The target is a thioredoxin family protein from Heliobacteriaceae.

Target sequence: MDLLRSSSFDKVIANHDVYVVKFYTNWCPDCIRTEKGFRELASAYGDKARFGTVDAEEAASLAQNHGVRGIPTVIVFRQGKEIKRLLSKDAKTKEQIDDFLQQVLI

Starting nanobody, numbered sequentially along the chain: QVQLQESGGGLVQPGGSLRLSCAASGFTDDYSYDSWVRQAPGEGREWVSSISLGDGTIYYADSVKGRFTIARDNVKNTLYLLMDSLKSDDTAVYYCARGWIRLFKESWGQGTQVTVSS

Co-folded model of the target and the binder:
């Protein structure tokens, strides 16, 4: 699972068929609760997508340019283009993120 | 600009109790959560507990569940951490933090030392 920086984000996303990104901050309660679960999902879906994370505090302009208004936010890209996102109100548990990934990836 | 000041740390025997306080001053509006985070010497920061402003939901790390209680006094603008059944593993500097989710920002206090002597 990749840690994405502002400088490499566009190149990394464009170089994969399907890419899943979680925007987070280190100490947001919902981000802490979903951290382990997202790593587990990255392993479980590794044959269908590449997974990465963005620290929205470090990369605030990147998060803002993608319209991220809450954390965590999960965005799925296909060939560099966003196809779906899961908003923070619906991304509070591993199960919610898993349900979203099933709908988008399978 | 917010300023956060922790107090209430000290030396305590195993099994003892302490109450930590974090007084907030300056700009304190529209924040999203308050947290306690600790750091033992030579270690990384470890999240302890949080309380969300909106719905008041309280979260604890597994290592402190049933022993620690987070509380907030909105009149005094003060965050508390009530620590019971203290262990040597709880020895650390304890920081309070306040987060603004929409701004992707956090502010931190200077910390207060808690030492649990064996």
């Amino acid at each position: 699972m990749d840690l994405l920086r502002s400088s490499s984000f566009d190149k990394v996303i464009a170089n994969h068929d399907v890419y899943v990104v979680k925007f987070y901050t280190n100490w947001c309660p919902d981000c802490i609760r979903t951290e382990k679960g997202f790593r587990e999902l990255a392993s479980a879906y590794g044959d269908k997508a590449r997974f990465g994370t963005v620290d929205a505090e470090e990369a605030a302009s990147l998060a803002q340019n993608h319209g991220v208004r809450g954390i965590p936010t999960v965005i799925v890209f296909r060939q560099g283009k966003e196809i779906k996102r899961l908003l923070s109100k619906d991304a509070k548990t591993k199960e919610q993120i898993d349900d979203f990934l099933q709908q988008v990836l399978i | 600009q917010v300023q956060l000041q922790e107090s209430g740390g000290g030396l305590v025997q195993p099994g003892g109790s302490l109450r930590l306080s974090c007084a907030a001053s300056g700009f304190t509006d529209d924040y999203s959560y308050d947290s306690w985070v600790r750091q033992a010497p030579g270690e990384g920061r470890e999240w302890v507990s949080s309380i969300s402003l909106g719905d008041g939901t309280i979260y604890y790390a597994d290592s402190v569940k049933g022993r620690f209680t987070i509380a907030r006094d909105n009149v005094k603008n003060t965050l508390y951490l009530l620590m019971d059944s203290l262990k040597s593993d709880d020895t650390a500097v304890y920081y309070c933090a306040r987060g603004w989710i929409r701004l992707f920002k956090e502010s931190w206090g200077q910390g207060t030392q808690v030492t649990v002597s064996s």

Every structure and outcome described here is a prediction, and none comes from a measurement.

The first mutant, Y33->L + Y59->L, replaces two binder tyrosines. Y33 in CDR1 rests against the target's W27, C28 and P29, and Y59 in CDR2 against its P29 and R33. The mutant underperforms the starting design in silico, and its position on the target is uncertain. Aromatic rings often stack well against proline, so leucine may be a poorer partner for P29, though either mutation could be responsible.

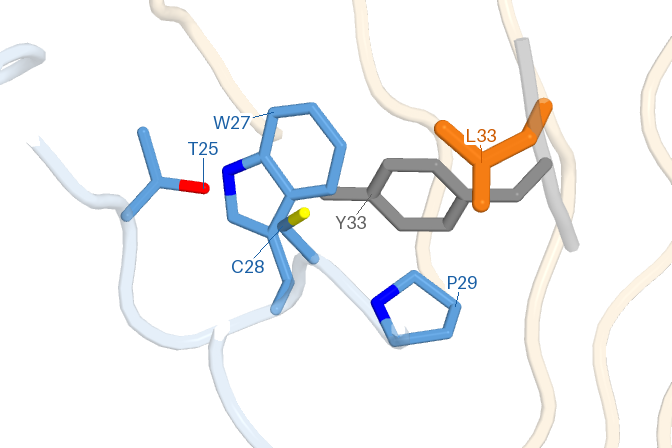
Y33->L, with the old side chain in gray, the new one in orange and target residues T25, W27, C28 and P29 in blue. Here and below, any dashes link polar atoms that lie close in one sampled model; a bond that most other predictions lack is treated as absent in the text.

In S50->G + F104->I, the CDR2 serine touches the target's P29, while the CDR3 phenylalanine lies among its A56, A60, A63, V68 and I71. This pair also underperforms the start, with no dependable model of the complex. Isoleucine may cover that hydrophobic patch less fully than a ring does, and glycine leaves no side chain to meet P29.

——

Problem to solve » The expected output is the exact run of lines from the start of the entries through the line with "structure tokens, strides", inclusive.

Result of the task »
The target is a thioredoxin family protein from Heliobacteriaceae.

Target sequence: MDLLRSSSFDKVIANHDVYVVKFYTNWCPDCIRTEKGFRELASAYGDKARFGTVDAEEAASLAQNHGVRGIPTVIVFRQGKEIKRLLSKDAKTKEQIDDFLQQVLI

Starting nanobody, numbered sequentially along the chain: QVQLQESGGGLVQPGGSLRLSCAASGFTDDYSYDSWVRQAPGEGREWVSSISLGDGTIYYADSVKGRFTIARDNVKNTLYLLMDSLKSDDTAVYYCARGWIRLFKESWGQGTQVTVSS

Co-folded model of the target and the binder:
């Protein structure tokens, strides 16, 4: 699972068929609760997508340019283009993120 | 600009109790959560507990569940951490933090030392 920086984000996303990104901050309660679960999902879906994370505090302009208004936010890209996102109100548990990934990836 | 000041740390025997306080001053509006985070010497920061402003939901790390209680006094603008059944593993500097989710920002206090002597 990749840690994405502002400088490499566009190149990394464009170089994969399907890419899943979680925007987070280190100490947001919902981000802490979903951290382990997202790593587990990255392993479980590794044959269908590449997974990465963005620290929205470090990369605030990147998060803002993608319209991220809450954390965590999960965005799925296909060939560099966003196809779906899961908003923070619906991304509070591993199960919610898993349900979203099933709908988008399978 | 917010300023956060922790107090209430000290030396305590195993099994003892302490109450930590974090007084907030300056700009304190529209924040999203308050947290306690600790750091033992030579270690990384470890999240302890949080309380969300909106719905008041309280979260604890597994290592402190049933022993620690987070509380907030909105009149005094003060965050508390009530620590019971203290262990040597709880020895650390304890920081309070306040987060603004929409701004992707956090502010931190200077910390207060808690030492649990064996």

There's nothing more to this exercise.